Work required: In the records below, find the line holding "L:p.Arg99Gln and L:p.Thr100Phe near" and the line holding "# Reading a". Set down both, with every line between them, exactly.
^^^^^^^^^^^^^^^^
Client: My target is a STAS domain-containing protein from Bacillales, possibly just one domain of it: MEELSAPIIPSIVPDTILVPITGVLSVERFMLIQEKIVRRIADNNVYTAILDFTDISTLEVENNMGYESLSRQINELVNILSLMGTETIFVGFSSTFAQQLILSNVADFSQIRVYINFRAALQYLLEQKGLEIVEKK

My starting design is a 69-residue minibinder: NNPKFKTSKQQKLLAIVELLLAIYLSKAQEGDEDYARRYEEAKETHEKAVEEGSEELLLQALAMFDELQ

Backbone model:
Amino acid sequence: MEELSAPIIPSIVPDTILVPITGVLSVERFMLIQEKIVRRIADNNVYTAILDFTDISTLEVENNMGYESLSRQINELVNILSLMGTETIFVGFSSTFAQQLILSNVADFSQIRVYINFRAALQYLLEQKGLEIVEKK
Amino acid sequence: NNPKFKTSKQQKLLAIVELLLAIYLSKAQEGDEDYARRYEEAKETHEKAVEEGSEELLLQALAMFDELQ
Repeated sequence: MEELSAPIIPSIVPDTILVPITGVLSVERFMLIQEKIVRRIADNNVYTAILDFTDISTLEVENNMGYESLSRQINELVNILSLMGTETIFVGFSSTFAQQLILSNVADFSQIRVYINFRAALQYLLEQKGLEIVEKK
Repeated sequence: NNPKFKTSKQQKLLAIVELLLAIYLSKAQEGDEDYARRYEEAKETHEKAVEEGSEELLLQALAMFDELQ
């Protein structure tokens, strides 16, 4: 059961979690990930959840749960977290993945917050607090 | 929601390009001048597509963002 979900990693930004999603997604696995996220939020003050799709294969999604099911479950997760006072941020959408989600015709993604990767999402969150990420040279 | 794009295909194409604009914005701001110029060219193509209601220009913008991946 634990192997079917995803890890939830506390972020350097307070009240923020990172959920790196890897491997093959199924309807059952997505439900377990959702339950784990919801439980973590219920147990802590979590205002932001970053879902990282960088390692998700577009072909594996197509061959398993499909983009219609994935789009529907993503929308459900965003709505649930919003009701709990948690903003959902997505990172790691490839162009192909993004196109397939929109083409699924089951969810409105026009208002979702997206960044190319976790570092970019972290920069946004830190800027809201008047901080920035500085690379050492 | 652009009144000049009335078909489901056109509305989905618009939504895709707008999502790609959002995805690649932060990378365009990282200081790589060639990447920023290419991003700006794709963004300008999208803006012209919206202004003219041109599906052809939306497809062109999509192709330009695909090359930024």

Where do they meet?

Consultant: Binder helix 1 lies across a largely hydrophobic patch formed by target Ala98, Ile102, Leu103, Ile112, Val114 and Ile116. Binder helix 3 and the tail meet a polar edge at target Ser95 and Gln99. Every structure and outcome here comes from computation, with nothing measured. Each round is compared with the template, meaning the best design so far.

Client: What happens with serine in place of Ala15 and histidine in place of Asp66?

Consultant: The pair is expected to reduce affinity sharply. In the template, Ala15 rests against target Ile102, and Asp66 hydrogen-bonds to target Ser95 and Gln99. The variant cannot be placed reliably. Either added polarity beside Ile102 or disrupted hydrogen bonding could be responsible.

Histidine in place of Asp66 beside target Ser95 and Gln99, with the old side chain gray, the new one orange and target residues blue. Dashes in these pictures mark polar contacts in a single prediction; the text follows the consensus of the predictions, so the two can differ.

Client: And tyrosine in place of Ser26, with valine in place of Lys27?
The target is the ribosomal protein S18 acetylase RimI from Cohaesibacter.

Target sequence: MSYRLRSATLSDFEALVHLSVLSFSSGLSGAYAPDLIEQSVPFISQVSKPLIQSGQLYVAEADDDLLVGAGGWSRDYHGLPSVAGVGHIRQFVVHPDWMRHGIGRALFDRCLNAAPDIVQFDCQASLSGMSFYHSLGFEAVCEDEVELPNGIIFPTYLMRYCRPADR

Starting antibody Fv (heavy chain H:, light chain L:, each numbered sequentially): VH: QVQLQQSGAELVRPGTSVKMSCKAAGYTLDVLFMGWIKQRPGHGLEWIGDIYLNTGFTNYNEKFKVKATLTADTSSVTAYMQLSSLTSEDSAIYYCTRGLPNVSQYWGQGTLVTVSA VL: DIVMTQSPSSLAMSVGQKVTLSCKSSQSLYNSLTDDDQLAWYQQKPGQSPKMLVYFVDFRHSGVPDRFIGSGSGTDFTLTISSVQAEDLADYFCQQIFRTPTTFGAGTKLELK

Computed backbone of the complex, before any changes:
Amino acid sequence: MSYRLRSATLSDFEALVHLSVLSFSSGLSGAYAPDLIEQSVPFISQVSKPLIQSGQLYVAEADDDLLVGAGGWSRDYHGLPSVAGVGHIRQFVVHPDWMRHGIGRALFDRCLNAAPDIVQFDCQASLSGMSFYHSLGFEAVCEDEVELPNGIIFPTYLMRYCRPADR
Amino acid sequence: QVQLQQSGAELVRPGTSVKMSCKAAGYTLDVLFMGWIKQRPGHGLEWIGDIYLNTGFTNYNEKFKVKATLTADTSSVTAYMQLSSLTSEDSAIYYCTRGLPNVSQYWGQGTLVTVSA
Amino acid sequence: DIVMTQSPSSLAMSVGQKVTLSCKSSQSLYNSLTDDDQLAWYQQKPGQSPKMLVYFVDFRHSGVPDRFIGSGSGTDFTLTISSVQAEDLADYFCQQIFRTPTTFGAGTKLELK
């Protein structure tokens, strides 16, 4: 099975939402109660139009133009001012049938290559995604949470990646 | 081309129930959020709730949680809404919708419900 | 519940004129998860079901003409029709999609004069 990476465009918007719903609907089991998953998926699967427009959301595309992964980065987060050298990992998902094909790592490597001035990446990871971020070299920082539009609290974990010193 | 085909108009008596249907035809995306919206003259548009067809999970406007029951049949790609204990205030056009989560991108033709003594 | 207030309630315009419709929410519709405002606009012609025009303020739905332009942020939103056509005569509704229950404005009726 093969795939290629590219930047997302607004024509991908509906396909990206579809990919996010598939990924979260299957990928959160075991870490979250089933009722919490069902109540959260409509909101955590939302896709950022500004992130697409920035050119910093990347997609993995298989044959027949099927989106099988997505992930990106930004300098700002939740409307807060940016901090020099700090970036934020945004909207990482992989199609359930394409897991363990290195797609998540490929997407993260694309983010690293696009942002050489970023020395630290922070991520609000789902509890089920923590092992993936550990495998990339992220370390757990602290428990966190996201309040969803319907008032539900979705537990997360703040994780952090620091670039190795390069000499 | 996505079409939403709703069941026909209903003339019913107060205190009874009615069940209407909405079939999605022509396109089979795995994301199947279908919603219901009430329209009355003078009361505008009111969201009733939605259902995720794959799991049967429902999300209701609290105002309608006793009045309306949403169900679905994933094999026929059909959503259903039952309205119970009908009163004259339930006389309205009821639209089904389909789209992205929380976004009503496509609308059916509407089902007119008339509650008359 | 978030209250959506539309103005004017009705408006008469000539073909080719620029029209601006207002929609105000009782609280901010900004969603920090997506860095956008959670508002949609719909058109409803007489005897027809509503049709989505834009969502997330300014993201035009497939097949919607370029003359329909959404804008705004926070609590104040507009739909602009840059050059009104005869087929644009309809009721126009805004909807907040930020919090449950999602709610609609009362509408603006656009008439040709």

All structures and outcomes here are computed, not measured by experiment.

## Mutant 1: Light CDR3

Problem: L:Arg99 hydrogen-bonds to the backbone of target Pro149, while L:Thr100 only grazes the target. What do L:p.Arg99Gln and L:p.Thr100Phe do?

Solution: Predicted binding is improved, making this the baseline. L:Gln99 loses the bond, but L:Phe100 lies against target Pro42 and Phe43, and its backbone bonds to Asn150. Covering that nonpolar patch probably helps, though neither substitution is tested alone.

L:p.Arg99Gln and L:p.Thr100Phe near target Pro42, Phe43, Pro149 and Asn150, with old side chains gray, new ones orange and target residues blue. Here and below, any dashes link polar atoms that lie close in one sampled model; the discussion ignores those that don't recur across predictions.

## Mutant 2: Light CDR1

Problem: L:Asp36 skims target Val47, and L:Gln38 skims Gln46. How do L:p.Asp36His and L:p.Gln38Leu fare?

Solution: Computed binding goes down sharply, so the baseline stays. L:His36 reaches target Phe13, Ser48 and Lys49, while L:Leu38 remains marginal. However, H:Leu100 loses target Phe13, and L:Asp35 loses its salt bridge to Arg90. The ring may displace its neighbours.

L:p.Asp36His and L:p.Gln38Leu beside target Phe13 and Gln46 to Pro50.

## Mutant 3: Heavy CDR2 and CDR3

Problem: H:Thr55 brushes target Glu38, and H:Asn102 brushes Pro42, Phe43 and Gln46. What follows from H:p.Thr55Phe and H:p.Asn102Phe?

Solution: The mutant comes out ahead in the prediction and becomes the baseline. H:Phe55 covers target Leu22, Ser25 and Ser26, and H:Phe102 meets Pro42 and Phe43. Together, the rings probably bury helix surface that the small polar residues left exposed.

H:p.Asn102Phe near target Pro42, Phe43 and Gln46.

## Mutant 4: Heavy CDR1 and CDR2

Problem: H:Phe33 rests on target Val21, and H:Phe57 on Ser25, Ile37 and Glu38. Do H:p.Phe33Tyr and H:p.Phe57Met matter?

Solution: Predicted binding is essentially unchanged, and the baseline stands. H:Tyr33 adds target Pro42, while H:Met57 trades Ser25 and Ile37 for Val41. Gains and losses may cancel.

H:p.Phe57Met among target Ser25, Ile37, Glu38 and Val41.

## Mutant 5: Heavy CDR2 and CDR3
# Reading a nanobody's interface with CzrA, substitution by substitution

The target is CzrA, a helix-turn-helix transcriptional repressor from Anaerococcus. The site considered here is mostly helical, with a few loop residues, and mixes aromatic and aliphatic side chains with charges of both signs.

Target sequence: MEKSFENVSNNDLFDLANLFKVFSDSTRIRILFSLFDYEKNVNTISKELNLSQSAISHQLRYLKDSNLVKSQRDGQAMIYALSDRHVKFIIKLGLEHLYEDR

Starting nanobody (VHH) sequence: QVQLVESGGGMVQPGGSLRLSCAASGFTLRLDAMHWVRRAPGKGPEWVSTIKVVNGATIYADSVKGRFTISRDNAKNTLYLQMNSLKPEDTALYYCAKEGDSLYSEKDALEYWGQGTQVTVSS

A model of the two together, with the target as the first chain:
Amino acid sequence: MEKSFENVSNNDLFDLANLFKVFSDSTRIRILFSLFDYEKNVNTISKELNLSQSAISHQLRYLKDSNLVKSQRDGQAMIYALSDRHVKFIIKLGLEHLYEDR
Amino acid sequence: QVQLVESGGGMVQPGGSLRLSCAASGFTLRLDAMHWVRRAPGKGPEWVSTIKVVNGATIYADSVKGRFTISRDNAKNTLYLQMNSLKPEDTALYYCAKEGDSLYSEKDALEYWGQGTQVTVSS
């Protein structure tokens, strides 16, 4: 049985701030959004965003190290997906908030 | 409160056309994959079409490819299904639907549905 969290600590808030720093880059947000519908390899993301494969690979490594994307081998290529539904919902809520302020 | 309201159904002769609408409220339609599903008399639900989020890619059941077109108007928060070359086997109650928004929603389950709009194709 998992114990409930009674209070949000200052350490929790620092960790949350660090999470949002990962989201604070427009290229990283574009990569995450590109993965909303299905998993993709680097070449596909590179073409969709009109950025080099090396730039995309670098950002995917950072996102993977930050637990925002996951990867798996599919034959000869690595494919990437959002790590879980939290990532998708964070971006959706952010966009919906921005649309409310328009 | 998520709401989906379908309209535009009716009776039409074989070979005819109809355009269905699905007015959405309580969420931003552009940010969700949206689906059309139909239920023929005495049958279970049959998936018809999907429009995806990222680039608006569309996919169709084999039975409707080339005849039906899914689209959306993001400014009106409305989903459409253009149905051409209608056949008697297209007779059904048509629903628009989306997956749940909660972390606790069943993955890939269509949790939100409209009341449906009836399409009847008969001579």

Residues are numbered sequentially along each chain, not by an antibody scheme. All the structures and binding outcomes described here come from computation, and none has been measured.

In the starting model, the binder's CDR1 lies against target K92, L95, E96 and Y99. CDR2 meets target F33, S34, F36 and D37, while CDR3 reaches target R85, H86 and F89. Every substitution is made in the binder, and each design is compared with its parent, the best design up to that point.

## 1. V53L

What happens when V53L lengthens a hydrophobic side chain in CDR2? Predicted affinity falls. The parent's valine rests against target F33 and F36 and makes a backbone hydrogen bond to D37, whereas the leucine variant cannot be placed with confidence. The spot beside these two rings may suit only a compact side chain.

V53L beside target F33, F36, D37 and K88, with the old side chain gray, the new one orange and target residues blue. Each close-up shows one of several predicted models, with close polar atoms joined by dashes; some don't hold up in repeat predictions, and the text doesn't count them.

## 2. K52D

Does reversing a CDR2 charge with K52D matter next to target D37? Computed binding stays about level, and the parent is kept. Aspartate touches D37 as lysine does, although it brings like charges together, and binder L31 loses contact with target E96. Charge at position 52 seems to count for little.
^^^^^^^^^^^^^^^^
Result below:
L:p.Arg99Gln and L:p.Thr100Phe near target Pro42, Phe43, Pro149 and Asn150, with old side chains gray, new ones orange and target residues blue. Here and below, any dashes link polar atoms that lie close in one sampled model; the discussion ignores those that don't recur across predictions.

## Mutant 2: Light CDR1

Problem: L:Asp36 skims target Val47, and L:Gln38 skims Gln46. How do L:p.Asp36His and L:p.Gln38Leu fare?

Solution: Computed binding goes down sharply, so the baseline stays. L:His36 reaches target Phe13, Ser48 and Lys49, while L:Leu38 remains marginal. However, H:Leu100 loses target Phe13, and L:Asp35 loses its salt bridge to Arg90. The ring may displace its neighbours.

L:p.Asp36His and L:p.Gln38Leu beside target Phe13 and Gln46 to Pro50.

## Mutant 3: Heavy CDR2 and CDR3

Problem: H:Thr55 brushes target Glu38, and H:Asn102 brushes Pro42, Phe43 and Gln46. What follows from H:p.Thr55Phe and H:p.Asn102Phe?

Solution: The mutant comes out ahead in the prediction and becomes the baseline. H:Phe55 covers target Leu22, Ser25 and Ser26, and H:Phe102 meets Pro42 and Phe43. Together, the rings probably bury helix surface that the small polar residues left exposed.

H:p.Asn102Phe near target Pro42, Phe43 and Gln46.

## Mutant 4: Heavy CDR1 and CDR2

Problem: H:Phe33 rests on target Val21, and H:Phe57 on Ser25, Ile37 and Glu38. Do H:p.Phe33Tyr and H:p.Phe57Met matter?

Solution: Predicted binding is essentially unchanged, and the baseline stands. H:Tyr33 adds target Pro42, while H:Met57 trades Ser25 and Ile37 for Val41. Gains and losses may cancel.

H:p.Phe57Met among target Ser25, Ile37, Glu38 and Val41.

## Mutant 5: Heavy CDR2 and CDR3
# Reading a nanobody's interface with CzrA, substitution by substitution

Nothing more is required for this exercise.